All this talk of moving it back to May to accommodate the brave new world of 2015 misses a couple of main points.

Firstly, that the end of the campaign is when most trophies are given out. 

The grinning winners have come through the stiffest of tests to claim their crowns.

Pre-Super League – and, yes, the rugby landscape has changed immensely over the last near 20 years – used to see the Challenge Cup and Championship finals taking place on consecutive weekends. There was no doubting the absolute merit of any side doing the double.

The argument goes that moving it back gives the season a better fit with something to play for early on and then a chance to regroup and challenge again for the other tin pot.

Unless, of course, you are a mid-table side and knocked out early when your season could effectively be over before the daffodils are out – so much for more meaningful games.

Late August is fine for the Cup final, providing the competition doesn’t start until June and is much more concertinaed to gain momentum. That’s the real issue.

And the other one is that the chance of a genuine giant-killing in the later stages is now virtually impossible until, at least, there is more money in the sport and a proper evening up of resources and a greater reservoir of playing talent.

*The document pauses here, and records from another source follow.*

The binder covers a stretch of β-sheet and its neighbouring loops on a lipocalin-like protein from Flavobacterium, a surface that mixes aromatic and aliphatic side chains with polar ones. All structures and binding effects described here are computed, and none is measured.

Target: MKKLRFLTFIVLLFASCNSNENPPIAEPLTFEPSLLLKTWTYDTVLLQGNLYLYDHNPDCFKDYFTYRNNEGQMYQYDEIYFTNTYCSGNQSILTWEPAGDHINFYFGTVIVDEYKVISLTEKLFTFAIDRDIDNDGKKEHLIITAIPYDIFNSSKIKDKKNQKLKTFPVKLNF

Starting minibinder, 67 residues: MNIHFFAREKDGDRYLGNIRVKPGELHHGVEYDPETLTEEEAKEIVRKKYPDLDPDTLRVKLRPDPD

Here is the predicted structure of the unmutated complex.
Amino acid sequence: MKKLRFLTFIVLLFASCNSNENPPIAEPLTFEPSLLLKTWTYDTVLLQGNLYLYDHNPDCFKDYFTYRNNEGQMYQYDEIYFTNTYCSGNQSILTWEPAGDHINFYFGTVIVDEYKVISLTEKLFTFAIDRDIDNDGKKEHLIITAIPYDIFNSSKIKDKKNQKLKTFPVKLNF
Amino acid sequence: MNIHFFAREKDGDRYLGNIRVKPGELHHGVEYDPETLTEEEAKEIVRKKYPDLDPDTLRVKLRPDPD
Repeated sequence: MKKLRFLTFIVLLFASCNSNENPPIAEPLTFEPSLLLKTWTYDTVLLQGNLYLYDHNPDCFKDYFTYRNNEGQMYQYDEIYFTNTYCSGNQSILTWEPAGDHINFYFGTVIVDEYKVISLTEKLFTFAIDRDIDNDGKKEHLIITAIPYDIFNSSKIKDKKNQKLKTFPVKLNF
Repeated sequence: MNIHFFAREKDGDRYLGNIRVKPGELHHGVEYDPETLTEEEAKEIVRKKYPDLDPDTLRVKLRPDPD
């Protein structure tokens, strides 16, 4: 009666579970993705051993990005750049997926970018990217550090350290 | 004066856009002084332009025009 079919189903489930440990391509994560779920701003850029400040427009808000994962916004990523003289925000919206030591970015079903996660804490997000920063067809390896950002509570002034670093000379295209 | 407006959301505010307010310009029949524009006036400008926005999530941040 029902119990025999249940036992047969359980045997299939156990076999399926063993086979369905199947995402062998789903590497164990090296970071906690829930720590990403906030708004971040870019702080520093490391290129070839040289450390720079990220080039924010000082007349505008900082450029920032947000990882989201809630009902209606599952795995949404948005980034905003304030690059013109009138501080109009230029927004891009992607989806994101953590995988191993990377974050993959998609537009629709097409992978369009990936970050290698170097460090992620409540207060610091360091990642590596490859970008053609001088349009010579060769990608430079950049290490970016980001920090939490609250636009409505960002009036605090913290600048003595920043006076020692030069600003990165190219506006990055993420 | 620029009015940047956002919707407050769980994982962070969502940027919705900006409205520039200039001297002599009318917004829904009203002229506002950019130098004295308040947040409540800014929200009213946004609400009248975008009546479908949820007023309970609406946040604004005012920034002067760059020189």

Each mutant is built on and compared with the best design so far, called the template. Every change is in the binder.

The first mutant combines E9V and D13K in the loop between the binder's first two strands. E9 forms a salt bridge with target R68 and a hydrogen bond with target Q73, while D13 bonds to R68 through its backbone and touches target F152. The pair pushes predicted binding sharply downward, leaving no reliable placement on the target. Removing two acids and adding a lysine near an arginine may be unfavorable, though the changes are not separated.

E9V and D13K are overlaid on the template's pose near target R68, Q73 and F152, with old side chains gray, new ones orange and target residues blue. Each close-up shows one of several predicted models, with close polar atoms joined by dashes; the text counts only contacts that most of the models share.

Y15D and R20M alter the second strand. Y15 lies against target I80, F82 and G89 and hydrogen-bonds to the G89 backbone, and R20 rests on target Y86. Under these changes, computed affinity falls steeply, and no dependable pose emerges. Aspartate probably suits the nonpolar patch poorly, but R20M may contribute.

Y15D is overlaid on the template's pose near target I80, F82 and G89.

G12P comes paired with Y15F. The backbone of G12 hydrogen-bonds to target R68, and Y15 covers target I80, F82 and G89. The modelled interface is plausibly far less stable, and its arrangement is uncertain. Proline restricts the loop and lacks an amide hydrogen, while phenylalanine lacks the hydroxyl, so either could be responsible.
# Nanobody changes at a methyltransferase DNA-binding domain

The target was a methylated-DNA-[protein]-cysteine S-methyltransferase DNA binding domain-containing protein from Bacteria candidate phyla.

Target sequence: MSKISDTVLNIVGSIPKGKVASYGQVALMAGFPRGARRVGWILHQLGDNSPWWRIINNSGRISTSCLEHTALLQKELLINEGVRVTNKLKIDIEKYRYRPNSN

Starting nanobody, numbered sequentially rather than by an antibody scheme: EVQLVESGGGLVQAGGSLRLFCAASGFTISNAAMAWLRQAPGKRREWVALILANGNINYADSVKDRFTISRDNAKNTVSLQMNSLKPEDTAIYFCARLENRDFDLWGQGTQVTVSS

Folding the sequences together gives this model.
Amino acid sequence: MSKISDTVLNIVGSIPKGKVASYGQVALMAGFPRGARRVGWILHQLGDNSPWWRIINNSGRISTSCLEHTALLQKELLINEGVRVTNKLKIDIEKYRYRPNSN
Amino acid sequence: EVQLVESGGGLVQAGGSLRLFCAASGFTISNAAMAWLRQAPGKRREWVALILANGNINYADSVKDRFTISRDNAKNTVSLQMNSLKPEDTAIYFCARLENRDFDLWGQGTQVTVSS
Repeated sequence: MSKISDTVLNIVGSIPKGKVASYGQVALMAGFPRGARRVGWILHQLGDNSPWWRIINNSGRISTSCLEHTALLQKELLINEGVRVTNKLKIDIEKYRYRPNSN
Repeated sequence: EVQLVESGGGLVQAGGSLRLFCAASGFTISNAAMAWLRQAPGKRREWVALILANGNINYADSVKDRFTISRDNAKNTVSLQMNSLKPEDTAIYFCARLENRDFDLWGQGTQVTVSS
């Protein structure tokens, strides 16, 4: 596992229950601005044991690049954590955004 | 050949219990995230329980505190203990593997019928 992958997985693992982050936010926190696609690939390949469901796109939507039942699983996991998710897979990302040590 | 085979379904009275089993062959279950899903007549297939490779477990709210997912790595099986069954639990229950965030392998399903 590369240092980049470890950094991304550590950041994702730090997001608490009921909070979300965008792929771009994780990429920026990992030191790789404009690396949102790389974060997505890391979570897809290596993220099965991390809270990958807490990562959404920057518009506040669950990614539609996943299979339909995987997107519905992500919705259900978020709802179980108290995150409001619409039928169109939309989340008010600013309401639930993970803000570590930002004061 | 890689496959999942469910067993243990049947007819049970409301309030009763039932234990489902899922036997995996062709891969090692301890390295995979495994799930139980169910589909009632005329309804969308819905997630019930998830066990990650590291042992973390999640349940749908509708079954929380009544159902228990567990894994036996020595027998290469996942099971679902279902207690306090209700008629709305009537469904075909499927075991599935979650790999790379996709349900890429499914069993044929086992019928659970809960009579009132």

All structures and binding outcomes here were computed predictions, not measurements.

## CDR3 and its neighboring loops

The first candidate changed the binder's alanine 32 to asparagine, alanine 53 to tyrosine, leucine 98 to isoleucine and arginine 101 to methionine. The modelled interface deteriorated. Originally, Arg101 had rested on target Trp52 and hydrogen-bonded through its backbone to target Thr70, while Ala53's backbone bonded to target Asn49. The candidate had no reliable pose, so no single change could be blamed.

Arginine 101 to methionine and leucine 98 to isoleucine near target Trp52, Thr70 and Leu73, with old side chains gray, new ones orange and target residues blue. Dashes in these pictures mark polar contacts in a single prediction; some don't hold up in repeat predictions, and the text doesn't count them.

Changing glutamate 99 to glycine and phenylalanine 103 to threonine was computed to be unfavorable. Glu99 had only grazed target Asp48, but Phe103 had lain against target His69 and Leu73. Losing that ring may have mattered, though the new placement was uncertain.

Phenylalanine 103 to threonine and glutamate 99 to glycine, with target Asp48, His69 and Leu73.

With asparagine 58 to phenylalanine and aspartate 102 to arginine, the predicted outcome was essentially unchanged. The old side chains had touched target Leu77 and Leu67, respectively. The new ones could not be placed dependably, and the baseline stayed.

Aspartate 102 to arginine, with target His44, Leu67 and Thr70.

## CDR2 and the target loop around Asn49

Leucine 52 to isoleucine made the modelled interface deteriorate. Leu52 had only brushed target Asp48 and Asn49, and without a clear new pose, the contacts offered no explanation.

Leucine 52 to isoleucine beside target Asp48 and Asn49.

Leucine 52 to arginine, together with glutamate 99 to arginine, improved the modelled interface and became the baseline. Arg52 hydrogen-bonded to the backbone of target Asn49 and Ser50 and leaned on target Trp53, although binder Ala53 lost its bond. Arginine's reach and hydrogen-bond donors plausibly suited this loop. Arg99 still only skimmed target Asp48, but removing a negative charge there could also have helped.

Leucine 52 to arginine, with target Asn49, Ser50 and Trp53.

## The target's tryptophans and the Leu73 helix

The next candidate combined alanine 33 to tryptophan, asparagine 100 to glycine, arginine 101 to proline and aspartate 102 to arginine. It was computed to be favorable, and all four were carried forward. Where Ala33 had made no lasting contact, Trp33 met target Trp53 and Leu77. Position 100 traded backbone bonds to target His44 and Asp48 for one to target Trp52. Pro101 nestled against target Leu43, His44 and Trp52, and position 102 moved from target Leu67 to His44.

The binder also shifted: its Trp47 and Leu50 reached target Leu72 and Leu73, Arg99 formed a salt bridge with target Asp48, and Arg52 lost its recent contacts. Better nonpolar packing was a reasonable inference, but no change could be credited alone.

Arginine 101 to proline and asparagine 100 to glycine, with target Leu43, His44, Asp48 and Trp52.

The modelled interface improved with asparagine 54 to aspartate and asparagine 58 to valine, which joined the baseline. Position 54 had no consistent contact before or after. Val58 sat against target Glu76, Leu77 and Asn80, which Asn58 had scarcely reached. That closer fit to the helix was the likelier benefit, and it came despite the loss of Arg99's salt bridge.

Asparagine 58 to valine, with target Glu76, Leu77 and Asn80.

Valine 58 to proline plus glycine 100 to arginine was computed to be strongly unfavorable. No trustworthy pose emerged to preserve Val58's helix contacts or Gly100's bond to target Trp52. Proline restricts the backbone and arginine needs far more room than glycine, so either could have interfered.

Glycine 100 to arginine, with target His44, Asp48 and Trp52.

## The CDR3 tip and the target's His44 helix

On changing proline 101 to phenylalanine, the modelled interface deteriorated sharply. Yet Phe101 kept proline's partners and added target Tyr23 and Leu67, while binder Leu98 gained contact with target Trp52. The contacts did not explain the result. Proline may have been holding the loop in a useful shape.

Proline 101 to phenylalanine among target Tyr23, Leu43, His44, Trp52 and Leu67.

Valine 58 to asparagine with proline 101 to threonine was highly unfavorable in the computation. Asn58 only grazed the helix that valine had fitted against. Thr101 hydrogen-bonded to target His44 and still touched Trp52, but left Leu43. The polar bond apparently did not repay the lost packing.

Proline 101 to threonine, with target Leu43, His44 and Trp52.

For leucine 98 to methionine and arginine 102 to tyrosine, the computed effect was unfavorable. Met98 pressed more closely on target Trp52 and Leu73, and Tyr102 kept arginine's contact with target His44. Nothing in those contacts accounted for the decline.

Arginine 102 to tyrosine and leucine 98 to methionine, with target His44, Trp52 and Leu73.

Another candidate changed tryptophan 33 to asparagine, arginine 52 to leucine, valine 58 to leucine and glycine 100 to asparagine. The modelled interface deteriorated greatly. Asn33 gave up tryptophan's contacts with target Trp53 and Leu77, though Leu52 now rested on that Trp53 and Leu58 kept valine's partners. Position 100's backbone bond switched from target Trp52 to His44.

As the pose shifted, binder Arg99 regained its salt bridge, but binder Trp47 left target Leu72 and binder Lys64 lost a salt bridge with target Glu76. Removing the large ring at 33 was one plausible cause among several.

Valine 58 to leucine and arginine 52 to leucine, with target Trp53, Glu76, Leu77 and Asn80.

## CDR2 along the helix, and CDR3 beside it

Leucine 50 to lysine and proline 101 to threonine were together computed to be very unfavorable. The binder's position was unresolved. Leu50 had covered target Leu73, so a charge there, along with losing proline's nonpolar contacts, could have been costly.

What we cannot afford are more semi-finals like last year – Wigan’s 80-0 trouncing of a side in their division and an embarrassment that the famous old competition does not deserve.

This season we have effectively seen the germination of a Super League Cup anyway. Add the four best non-SL sides to those 12 and at the same time run what was the Northern Rail Cup for all those outside the top flight.

And, if you want to guarantee an August Bank Holiday sell-out, play the respective finals as a double-header in the Wembley sunshine.